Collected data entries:
= Beginning of Section =

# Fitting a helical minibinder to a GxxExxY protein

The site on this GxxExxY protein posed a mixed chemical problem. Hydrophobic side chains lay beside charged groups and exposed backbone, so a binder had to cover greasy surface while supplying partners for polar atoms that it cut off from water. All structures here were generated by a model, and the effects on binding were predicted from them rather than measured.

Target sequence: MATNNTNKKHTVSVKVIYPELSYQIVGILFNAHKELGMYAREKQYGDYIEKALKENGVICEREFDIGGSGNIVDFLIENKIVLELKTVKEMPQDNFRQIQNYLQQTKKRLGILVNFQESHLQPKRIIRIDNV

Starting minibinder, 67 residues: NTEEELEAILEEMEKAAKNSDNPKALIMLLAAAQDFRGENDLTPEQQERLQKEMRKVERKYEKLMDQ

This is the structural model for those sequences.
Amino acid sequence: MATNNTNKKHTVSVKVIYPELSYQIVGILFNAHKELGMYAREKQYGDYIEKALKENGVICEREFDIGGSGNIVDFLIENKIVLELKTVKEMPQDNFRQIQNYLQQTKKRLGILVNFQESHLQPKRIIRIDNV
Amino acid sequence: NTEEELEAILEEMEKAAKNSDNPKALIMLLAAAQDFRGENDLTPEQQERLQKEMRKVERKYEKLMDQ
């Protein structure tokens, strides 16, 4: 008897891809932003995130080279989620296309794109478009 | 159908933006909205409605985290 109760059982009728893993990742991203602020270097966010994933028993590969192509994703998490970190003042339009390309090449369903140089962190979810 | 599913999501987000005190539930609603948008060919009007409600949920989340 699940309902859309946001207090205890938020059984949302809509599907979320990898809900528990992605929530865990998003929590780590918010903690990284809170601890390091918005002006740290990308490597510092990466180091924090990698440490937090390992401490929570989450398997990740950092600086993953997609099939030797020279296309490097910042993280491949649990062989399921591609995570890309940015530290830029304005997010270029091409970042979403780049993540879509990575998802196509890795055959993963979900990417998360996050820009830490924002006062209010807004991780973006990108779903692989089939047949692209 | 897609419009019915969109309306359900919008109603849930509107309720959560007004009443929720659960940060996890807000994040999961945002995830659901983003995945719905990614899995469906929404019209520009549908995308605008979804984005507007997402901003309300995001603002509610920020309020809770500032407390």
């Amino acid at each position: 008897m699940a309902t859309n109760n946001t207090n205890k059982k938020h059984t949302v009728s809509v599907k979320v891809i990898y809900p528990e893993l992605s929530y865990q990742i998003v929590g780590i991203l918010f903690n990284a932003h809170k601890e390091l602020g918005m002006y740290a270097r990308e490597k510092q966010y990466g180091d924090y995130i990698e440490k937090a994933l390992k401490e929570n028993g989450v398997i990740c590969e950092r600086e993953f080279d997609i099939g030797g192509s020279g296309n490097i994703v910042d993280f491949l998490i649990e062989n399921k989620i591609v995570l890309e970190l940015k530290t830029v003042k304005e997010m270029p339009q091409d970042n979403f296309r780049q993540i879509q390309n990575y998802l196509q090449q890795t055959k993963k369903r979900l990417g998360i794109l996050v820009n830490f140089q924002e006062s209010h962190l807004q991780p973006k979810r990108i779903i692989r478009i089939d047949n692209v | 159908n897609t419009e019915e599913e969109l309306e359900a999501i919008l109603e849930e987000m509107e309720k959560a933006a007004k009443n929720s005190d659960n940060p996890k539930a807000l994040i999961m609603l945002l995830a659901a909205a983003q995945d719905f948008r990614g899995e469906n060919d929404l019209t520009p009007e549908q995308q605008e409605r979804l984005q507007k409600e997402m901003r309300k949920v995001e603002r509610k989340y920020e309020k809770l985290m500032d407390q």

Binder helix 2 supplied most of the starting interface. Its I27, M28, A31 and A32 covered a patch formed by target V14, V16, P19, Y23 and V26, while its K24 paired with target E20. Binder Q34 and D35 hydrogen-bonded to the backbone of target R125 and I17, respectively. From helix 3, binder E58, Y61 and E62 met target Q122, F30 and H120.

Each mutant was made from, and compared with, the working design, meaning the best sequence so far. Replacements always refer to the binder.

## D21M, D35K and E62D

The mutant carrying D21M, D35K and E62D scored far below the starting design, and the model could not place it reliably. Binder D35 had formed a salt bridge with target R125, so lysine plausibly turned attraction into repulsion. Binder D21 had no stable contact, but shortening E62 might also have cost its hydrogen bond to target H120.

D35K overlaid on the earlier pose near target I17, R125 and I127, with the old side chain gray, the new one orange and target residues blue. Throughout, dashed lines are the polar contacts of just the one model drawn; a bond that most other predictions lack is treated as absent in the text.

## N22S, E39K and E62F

= End of Section =
= Beginning of Section =

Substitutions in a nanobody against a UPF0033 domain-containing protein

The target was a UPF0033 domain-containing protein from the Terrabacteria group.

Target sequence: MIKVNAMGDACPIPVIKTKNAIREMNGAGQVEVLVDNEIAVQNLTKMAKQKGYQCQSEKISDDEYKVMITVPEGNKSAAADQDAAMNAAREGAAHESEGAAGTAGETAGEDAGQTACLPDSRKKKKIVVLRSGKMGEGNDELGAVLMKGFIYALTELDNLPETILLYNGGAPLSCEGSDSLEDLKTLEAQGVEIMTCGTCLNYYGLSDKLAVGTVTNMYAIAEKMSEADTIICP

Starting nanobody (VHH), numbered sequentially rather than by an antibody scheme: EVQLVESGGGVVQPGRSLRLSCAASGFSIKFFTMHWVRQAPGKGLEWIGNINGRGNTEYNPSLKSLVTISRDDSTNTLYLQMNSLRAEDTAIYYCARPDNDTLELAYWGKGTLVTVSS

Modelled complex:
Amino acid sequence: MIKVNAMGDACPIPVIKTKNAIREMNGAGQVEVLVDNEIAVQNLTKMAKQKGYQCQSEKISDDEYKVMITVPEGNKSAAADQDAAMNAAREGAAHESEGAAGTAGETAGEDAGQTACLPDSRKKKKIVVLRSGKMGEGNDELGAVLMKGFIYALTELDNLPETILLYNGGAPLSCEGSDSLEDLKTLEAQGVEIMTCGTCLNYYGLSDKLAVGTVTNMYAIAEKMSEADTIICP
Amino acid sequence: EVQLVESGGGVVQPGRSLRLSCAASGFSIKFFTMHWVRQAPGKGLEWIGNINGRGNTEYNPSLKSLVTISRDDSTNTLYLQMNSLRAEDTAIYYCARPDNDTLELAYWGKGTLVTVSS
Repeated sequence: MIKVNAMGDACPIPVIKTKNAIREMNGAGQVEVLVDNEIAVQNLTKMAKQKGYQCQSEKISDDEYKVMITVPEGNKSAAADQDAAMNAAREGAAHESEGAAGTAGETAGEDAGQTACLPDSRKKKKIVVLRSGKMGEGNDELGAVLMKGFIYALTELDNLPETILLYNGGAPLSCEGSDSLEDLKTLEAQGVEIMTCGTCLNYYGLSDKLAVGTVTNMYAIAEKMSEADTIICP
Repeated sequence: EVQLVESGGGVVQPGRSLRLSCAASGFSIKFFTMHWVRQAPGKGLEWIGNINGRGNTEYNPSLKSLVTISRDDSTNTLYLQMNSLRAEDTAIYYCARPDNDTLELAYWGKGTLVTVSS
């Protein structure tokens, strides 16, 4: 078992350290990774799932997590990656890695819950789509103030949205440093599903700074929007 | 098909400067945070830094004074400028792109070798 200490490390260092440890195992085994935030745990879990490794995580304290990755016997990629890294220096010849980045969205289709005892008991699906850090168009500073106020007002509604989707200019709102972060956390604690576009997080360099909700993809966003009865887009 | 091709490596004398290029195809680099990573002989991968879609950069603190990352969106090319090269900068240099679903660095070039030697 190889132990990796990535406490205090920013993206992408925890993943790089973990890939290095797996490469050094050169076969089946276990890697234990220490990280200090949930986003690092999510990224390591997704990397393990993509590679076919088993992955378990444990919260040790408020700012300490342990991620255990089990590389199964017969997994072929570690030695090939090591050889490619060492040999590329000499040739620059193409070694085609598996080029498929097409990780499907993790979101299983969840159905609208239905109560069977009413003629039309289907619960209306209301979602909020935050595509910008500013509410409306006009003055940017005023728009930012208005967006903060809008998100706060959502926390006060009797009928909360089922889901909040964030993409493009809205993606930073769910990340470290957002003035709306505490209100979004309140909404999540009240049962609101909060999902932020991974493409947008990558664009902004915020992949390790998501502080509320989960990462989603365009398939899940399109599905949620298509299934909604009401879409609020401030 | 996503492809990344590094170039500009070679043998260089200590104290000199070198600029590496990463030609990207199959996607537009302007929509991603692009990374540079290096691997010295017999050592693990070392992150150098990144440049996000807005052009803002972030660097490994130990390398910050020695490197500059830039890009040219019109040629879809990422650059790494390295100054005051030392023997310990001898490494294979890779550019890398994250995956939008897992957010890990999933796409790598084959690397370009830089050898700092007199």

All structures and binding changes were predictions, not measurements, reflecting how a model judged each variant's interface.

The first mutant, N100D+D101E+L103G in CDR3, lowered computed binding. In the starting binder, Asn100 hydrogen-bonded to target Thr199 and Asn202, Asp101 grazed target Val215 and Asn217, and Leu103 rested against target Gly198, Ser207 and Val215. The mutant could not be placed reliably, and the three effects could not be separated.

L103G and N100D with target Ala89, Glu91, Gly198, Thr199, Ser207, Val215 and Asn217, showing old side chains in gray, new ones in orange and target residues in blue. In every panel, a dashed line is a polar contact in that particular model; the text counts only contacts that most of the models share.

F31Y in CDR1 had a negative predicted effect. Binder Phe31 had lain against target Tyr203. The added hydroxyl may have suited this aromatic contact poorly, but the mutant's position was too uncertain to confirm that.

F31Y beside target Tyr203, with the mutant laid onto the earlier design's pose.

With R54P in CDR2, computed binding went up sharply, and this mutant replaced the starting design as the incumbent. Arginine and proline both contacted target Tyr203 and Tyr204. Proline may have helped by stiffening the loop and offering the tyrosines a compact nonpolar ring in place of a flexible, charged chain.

= End of Section =

■ **Instructions to follow**: Taking the entries above, write out exactly the lines starting with the line containing "All structures and" and going on through the line containing "The first mutant, N100D+D101E+L103G", both included, and nothing else.

■ **Response for this exercise**:
All structures and binding changes were predictions, not measurements, reflecting how a model judged each variant's interface.

The first mutant, N100D+D101E+L103G in CDR3, lowered computed binding. In the starting binder, Asn100 hydrogen-bonded to target Thr199 and Asn202, Asp101 grazed target Val215 and Asn217, and Leu103 rested against target Gly198, Ser207 and Val215. The mutant could not be placed reliably, and the three effects could not be separated.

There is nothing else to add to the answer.